> _RECORDS FOR THIS EXERCISE_:
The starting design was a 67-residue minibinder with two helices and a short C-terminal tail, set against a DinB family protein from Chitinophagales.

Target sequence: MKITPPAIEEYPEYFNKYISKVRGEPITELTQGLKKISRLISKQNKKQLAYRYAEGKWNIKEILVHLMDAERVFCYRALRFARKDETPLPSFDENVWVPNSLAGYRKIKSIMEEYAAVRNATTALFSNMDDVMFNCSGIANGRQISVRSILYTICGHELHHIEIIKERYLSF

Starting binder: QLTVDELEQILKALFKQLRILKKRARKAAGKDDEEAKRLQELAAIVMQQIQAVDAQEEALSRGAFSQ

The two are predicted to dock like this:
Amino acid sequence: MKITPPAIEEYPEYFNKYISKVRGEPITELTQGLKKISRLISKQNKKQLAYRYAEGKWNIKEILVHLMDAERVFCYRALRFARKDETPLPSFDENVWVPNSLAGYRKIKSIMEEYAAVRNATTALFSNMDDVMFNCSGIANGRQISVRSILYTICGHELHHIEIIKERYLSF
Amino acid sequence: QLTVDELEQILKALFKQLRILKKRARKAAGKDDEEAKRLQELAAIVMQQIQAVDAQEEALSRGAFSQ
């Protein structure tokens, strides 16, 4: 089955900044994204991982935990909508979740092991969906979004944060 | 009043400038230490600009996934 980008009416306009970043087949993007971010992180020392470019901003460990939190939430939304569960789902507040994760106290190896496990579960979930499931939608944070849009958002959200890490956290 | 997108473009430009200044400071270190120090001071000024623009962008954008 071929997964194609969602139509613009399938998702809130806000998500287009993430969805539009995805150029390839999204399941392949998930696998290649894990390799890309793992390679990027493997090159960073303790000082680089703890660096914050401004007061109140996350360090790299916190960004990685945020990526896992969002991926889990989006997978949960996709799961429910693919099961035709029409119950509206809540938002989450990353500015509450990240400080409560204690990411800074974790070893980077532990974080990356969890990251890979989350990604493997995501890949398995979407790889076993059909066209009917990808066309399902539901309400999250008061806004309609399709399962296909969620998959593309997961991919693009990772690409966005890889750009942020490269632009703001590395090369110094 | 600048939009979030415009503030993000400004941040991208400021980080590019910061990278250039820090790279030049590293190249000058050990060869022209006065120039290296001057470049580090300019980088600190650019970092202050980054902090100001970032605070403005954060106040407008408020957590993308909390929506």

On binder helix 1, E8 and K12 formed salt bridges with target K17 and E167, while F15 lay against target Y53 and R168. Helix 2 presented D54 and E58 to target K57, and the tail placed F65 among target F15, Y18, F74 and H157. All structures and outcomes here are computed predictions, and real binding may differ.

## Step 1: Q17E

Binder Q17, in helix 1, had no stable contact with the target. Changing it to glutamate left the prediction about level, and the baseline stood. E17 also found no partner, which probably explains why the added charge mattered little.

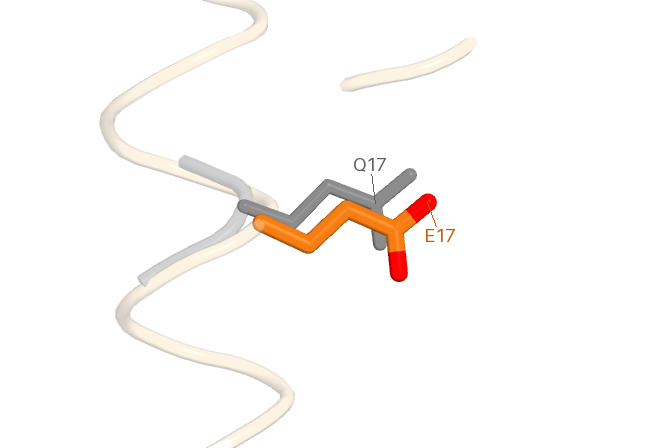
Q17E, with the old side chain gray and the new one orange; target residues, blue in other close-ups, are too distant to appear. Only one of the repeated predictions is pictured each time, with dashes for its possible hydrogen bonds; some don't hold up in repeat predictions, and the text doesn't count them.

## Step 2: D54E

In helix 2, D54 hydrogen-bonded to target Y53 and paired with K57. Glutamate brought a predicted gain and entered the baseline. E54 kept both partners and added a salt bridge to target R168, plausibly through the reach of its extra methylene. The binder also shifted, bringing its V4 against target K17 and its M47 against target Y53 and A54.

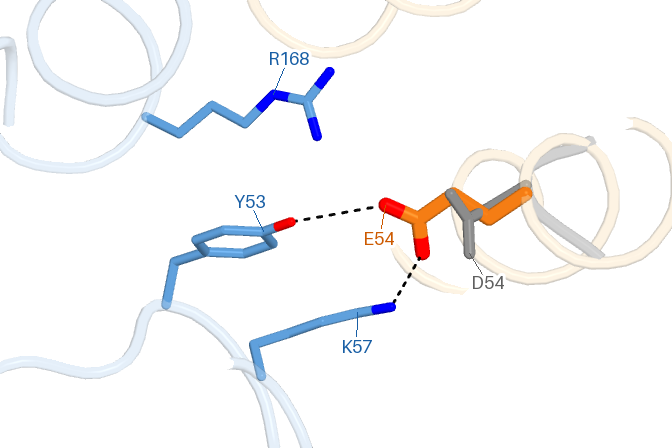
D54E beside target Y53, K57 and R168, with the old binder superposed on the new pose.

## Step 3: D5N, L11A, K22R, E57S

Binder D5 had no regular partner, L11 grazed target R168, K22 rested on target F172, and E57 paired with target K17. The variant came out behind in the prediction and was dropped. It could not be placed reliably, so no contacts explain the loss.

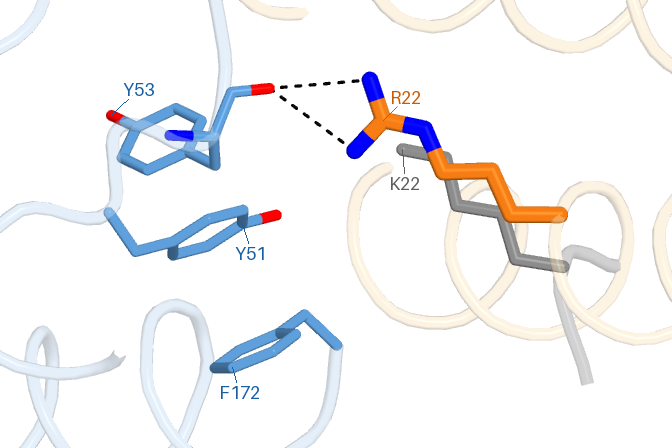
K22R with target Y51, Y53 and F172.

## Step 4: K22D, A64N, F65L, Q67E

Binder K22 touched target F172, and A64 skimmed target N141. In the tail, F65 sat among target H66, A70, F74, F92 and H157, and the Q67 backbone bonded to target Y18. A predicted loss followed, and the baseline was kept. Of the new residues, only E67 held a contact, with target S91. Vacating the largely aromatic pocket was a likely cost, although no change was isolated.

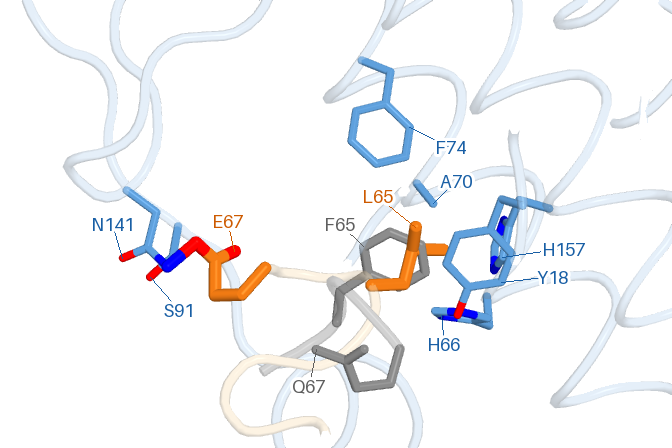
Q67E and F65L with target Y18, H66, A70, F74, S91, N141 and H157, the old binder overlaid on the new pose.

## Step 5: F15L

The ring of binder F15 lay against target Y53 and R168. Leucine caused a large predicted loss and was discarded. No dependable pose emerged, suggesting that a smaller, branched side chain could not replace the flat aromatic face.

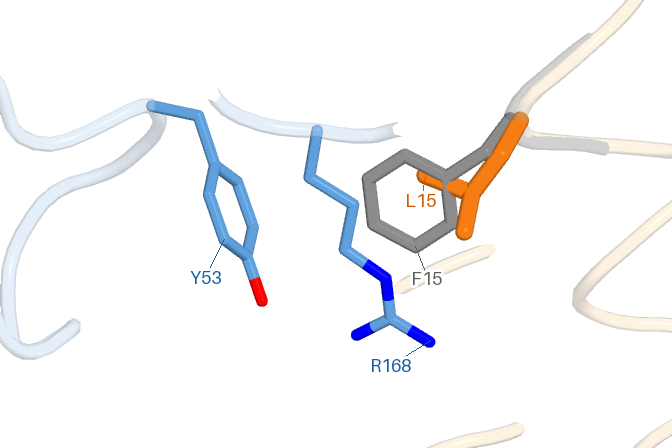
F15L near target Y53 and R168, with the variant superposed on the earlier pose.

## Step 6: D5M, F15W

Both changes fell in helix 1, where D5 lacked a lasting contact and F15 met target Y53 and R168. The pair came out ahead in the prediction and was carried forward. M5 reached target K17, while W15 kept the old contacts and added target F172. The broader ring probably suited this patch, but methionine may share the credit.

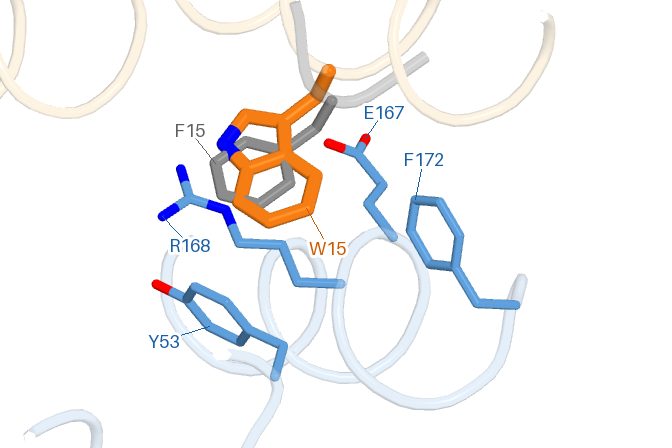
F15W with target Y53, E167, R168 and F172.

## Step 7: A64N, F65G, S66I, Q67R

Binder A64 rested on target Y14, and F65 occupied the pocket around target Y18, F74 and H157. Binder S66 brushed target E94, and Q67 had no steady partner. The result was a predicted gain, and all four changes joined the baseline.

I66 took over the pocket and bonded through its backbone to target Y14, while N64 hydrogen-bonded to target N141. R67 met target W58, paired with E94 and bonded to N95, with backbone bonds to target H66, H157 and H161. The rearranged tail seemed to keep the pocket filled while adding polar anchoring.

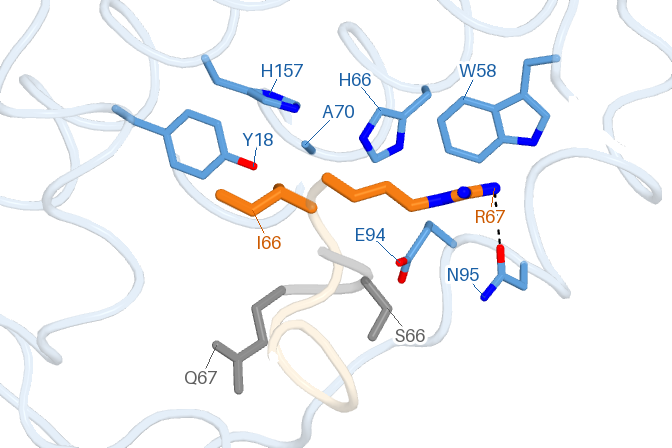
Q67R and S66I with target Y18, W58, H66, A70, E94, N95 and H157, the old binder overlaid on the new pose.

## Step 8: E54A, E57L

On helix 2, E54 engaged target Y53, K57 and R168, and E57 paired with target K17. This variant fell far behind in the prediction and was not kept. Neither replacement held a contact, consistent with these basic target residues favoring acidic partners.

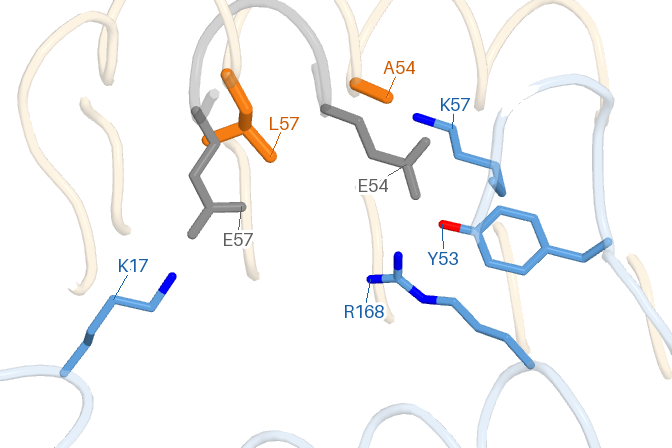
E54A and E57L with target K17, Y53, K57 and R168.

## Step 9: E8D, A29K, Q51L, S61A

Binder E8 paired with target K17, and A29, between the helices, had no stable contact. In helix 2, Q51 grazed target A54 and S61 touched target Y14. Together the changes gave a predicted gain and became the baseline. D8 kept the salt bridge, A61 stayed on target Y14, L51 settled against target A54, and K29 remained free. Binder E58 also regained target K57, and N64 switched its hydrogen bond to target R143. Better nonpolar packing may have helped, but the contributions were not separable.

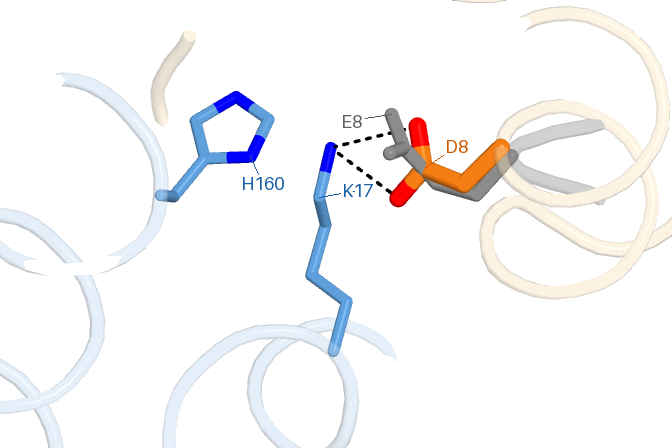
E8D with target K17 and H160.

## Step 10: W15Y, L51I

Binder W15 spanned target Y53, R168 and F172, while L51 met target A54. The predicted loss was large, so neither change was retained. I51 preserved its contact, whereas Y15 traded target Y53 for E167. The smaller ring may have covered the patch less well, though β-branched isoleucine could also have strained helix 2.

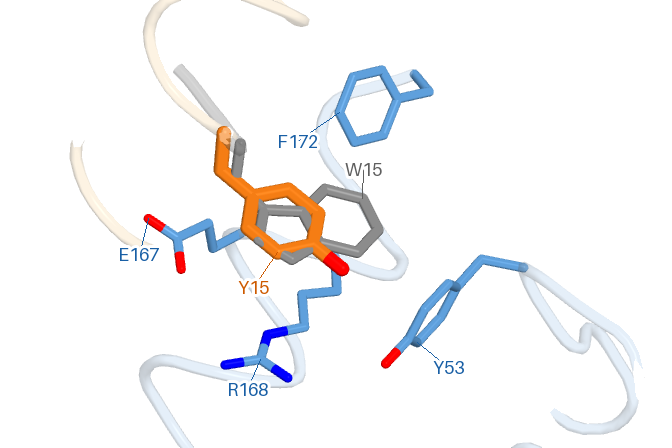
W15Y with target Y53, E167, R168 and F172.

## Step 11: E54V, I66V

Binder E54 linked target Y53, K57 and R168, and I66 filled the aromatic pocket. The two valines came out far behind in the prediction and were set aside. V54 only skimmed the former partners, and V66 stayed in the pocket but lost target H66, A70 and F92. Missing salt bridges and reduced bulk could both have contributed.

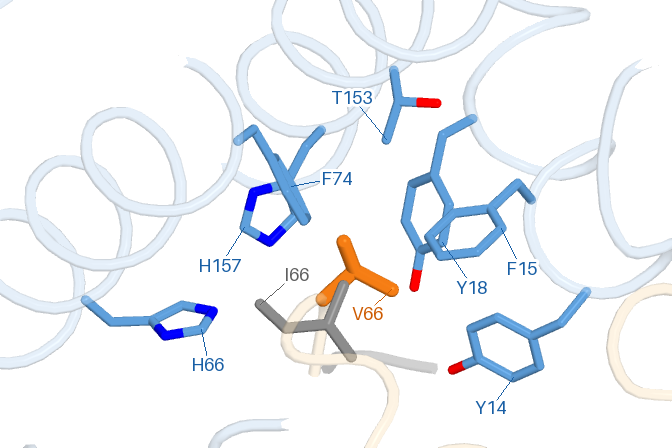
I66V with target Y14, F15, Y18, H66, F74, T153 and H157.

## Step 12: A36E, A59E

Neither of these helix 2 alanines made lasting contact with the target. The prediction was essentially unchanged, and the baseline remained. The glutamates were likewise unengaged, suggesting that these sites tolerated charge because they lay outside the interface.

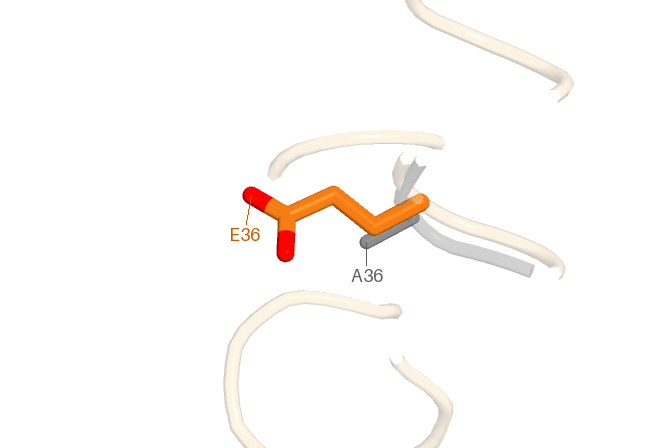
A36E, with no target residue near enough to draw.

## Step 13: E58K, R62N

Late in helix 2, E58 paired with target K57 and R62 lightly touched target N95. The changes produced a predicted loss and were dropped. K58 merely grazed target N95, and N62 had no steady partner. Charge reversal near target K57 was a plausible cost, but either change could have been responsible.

> _WORK REQUEST_: Matching lines for the string "loss": count them across the listing and reply with the number alone.

> _SOLUTION TO THIS TASK_: 5